Creamy wild mushroom and Madeira pork

Cream, Madeira wine and mushroom-truffle salsa add a touch of luxury to tender pork in this lip-smacking recipe from Jo Pratt
By Jo Pratt
Creamy wild mushroom and Madeira pork
  • Rating:
  • Serves: 4
  • Cook Time: 15 minutes
  • Prep Time: 15 minutes
  • Effort: easy



  • 1 tbsp olive oil
  • 900g packet of stir-fry pork
  • 1 onion, sliced
  • 150 ml madeira
  • 3-4 tbsp wild mushroom and truffle salsa, (such as L'Aquila Salsa Truffina available from most supermarkets)
  • 142ml carton of double cream
  • salt, and freshly ground black pepper


1. Heat the oil in a frying pan over a moderate heat and add the onion. Cook until softened and then stir in the pork.

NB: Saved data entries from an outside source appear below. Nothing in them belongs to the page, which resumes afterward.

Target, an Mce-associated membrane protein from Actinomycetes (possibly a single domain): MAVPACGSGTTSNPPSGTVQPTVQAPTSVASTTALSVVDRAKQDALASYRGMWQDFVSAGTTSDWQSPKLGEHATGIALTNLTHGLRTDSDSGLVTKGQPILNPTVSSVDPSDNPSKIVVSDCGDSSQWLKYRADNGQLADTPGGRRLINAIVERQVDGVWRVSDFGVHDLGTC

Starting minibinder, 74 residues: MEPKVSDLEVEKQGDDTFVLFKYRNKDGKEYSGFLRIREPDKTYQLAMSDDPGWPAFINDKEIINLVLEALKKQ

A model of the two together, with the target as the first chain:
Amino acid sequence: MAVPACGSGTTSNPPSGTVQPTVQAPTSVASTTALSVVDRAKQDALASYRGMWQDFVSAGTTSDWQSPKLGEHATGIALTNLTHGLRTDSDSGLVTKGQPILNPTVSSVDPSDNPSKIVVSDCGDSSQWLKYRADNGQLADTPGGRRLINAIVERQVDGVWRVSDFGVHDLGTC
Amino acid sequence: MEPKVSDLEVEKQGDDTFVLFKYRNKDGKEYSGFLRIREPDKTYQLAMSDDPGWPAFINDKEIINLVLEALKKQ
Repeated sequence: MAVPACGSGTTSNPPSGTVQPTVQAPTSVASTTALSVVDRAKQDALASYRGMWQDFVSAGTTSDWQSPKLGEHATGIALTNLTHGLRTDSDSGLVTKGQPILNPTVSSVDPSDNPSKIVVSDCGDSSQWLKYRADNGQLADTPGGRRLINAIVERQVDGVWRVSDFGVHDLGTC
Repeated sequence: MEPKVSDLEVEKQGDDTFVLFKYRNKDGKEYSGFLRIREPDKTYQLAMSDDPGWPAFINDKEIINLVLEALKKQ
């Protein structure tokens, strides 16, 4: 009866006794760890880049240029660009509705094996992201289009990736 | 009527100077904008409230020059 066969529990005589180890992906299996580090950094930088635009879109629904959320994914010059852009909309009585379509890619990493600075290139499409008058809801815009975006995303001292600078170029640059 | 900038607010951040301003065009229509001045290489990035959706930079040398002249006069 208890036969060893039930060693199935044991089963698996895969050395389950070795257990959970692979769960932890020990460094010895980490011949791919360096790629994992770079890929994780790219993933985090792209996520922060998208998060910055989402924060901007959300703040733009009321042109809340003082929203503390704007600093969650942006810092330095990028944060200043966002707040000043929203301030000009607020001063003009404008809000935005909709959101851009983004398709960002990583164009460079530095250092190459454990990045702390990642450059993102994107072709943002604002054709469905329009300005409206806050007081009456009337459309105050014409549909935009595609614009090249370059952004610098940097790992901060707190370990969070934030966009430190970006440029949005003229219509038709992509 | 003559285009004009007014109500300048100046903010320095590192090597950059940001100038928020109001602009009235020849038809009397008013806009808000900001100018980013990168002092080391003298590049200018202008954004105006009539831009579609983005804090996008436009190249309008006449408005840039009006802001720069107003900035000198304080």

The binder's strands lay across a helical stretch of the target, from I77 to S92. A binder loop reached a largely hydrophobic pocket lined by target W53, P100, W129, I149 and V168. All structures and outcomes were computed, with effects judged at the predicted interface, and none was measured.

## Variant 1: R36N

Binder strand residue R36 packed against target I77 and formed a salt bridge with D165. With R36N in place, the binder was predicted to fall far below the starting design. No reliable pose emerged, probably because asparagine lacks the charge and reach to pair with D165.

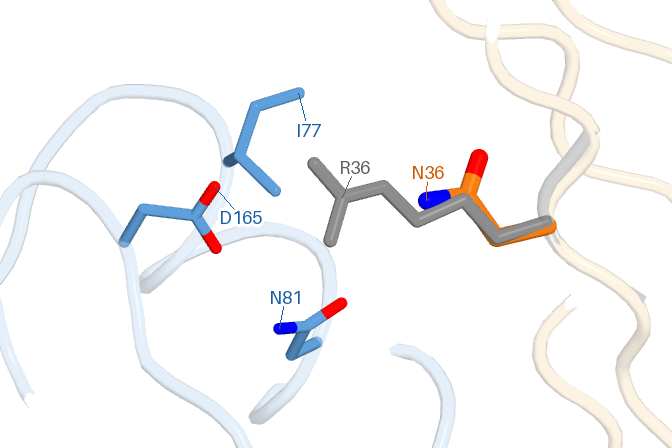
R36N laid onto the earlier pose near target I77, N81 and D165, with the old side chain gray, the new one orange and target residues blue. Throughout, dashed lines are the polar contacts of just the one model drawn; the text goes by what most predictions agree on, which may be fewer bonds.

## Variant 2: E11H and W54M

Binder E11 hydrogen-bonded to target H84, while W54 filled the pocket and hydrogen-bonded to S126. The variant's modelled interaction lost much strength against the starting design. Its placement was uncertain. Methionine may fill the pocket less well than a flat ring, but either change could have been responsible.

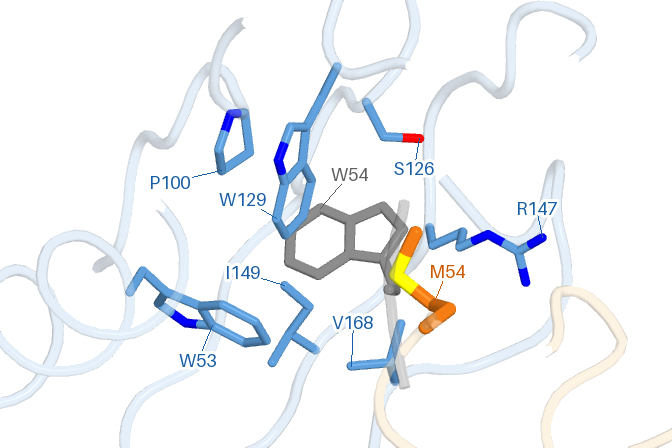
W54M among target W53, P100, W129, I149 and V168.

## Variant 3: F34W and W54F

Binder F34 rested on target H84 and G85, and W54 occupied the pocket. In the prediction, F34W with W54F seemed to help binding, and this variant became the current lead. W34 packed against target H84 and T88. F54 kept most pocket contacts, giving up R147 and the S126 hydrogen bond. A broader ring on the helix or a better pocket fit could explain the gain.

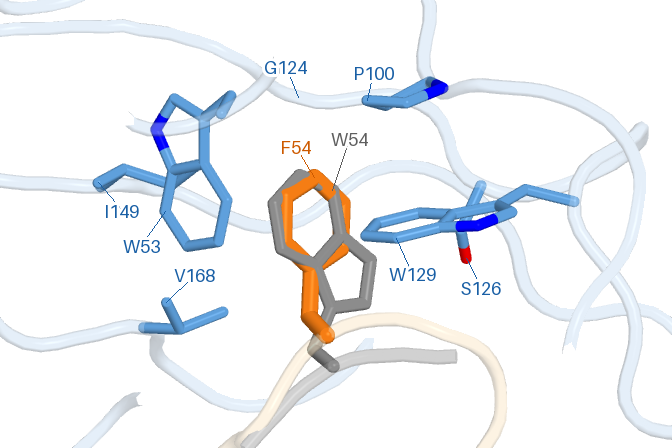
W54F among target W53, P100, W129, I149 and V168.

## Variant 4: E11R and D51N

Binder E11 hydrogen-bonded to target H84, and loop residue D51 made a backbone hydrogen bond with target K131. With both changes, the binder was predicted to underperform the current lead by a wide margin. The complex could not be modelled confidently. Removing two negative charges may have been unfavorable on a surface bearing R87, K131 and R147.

2. Continue to fry until the pork is cooked through. Increase the heat and pour in the Madeira. Bubble the mixture until the Madeira has reduced by half.

3. Stir in the mushroom and truffle salsa and cream. Season to taste with salt and freshly ground black pepper. Simmer for a couple of minutes to thicken the sauce, and then serve immediately.